We say goodbye, take off and now we descend the more tropical side of the mountain range. We hike down to Phuyupatamarka and it is clouded in but beautiful. This archaeological site also features the sacred cascading baths found at other sites once used long ago by the nobles.
We hike down steep steps that wind down the mountainside and are covered from above with masses of thick growth. The steps can only be taken by walking sideways, they are so steep and it is wet so we've got to take it slowly. Flowers and orchids start appearing in huge numbers and soon we are “the orchid paparazzi” as someone put it, snapping away, picture after picture before Eddie brings it to our attention that we must stay on schedule. But they are just so beautiful, orchids of every shape and size!
We hike for 3.5 hours, through the ever-changing cloud forest breaking for a rest and snack. We reach the second tunnel before coming to the Intipata. It is just as fantastic as the previous tunnel and just as steep! At this point in the forest we are at about 9,300 ft.
One of the most special orchids on the trail, Wakani Orchid, Masdevalia veitchiana, in Quechua means "you will weep," from an ancient Inca story.
And one of my favorites, Wiñay Wayna, "Forever Young," Epidendrum secundum, can be seen at Machu Picchu easily, as well as at Wiñay Wayna archaeological site and along the trail.

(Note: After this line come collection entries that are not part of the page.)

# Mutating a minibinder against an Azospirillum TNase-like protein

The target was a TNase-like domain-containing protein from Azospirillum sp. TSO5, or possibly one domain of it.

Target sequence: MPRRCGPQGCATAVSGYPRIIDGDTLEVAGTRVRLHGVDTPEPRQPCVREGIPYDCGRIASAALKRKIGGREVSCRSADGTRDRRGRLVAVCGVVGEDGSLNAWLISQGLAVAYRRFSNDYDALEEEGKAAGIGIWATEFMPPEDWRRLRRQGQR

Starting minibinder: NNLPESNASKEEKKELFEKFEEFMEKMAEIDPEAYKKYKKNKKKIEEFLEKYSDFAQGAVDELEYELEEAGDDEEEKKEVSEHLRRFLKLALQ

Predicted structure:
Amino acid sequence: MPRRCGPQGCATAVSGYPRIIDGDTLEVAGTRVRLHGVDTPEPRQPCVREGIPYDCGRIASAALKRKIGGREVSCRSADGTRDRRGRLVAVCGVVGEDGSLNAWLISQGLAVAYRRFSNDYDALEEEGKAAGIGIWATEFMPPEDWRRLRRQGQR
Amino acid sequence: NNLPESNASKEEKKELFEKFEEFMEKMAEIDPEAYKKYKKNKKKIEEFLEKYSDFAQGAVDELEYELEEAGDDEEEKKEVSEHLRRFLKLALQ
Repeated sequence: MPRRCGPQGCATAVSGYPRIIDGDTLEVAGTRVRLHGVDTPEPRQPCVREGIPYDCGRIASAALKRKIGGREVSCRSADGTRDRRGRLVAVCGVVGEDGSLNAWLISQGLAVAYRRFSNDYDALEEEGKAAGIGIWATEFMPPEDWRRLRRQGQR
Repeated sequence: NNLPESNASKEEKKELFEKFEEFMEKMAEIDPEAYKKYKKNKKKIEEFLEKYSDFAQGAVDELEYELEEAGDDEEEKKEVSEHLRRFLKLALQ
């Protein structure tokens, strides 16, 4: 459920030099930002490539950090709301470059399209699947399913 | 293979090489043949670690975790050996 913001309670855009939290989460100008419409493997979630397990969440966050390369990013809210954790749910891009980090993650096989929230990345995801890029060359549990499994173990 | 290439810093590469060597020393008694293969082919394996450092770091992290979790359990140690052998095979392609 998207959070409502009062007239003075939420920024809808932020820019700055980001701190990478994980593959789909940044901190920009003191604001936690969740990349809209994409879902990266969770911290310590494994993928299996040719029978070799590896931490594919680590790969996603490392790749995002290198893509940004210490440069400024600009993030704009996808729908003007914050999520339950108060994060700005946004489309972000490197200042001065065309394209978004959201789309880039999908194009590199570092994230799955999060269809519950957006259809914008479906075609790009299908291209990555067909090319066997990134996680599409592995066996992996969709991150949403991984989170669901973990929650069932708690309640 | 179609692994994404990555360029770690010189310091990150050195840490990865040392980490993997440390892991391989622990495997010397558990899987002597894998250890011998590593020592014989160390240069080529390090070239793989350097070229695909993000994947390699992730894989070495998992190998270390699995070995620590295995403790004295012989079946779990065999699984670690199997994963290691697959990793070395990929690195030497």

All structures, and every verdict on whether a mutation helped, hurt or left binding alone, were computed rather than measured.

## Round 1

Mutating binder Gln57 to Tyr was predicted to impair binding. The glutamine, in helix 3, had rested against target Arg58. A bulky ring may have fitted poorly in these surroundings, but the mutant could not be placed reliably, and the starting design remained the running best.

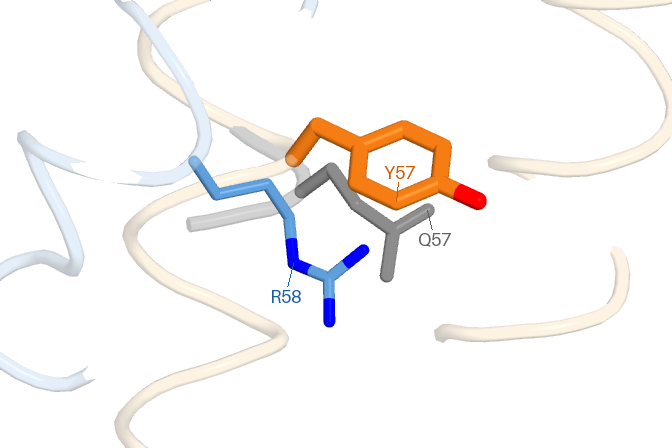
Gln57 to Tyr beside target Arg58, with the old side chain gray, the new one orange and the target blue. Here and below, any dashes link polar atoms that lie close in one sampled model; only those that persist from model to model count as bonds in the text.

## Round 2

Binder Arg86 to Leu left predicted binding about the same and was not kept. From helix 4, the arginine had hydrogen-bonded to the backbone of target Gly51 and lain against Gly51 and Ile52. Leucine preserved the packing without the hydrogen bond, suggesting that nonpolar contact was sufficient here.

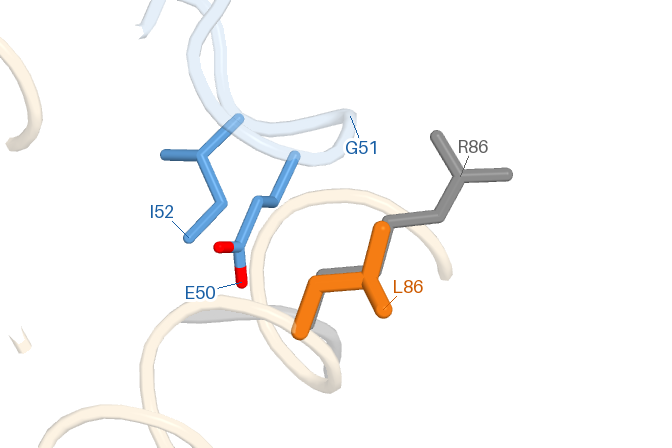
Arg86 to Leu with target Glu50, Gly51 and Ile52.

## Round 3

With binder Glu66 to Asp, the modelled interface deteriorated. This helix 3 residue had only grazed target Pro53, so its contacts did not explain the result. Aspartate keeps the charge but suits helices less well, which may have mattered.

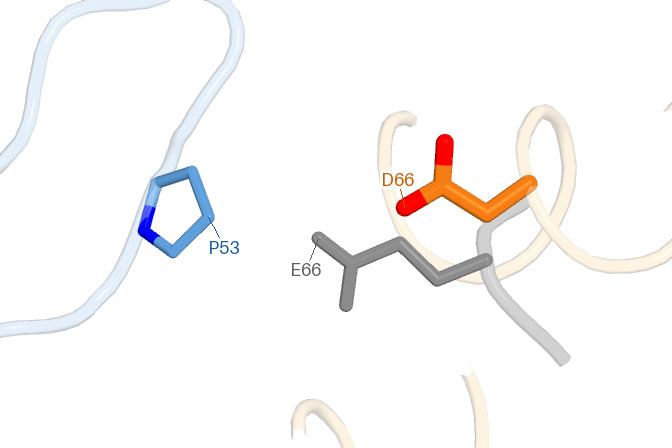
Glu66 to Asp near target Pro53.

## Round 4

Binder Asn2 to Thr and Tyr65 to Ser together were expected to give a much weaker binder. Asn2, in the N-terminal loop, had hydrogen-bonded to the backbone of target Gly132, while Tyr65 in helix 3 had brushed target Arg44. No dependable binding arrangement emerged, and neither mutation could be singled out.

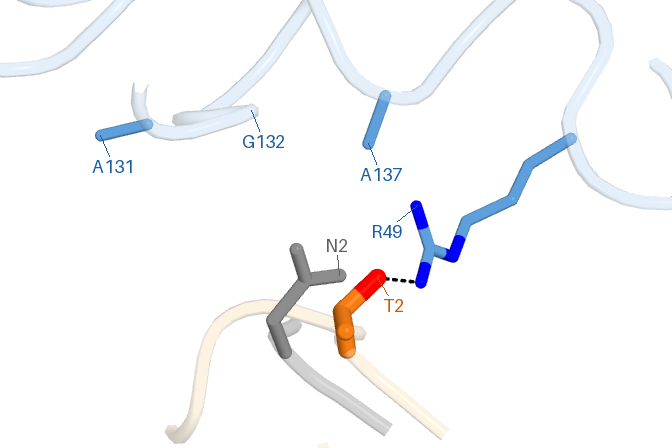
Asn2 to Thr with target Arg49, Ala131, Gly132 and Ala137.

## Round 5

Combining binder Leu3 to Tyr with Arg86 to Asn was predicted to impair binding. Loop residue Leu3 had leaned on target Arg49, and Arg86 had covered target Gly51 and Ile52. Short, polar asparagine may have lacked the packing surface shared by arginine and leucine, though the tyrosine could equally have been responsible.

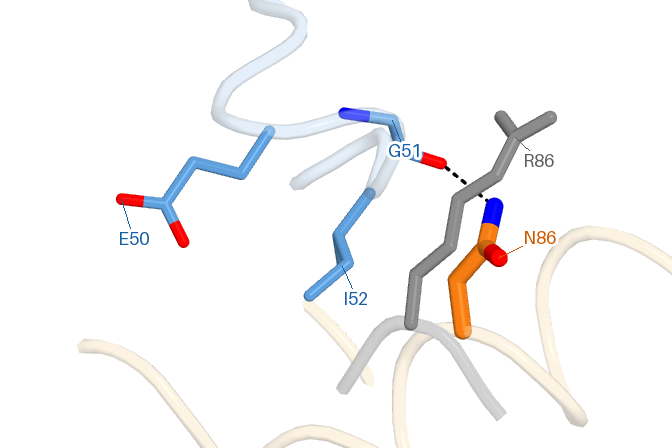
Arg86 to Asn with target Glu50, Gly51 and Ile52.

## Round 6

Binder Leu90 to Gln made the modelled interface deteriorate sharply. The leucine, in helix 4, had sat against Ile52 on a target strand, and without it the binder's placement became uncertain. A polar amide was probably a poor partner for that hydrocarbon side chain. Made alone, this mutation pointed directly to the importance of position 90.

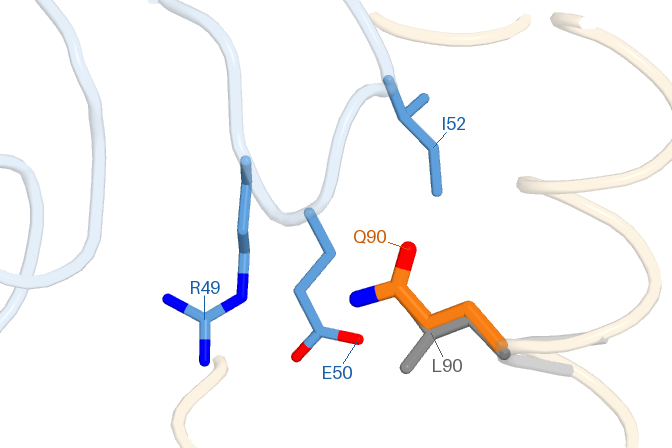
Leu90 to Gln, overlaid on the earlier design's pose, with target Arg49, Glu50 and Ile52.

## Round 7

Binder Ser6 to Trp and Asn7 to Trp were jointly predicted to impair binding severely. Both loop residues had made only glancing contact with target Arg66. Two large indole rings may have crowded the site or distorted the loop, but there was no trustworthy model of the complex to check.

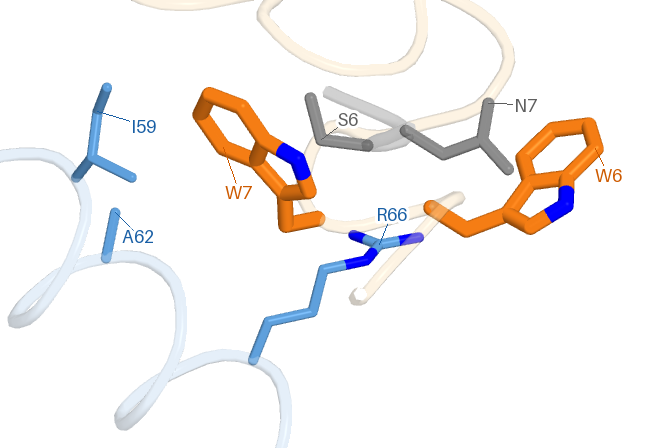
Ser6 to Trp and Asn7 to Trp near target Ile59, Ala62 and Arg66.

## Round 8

We move now from Wiñay Wayna and continue on the trail as we descend more in elevation and hike for approximately 1 hour and 45 minutes. The ancient stairways are hanging off the steep mountainsides and orchids continue to pop up everywhere along the trail. We notice Eddie no longer mentions them as we hike so that we won't stop and we can stay on schedule. I think he's figured us out by now. It is raining a bit and clouds move around us as we hike slowly down to the site.
We finally arrive to the Intipunku and the steps to this sacred and ancient gateway are so steep we laugh as we almost climb on all fours to the top. As we reach the gateway, I get so excited. I know that I am experiencing something that I will never forget! It's breathtaking and we are all smiling at the magnificent site of Machu Picchu!!! We made it, and what a trek it has been!
I am nearly moved to tears and stand off to the side to regroup. There are few places where reality exceeds your expectations and I have to say this is truly one of them....
A couple of group pictures and we are on our way. The park is empty and the only living things we see are the llamas munching away in the rain!
We still have 45 minutes to hike down from the stone threshold of Intipunku, "The Sun Gate," go through the ruins and get to the exit gate. We walk in total silence and reflect the last few days hiking and sites.
As we near the exit I notice everyone looking back, again and again at the site of Machu Picchu devoid of any humans! Then I realize that I may never see this again....
Out of the park we are all smiles as we wait for the last bus to arrive that will take us down to Aguas Calientes and we celebrate with a hug!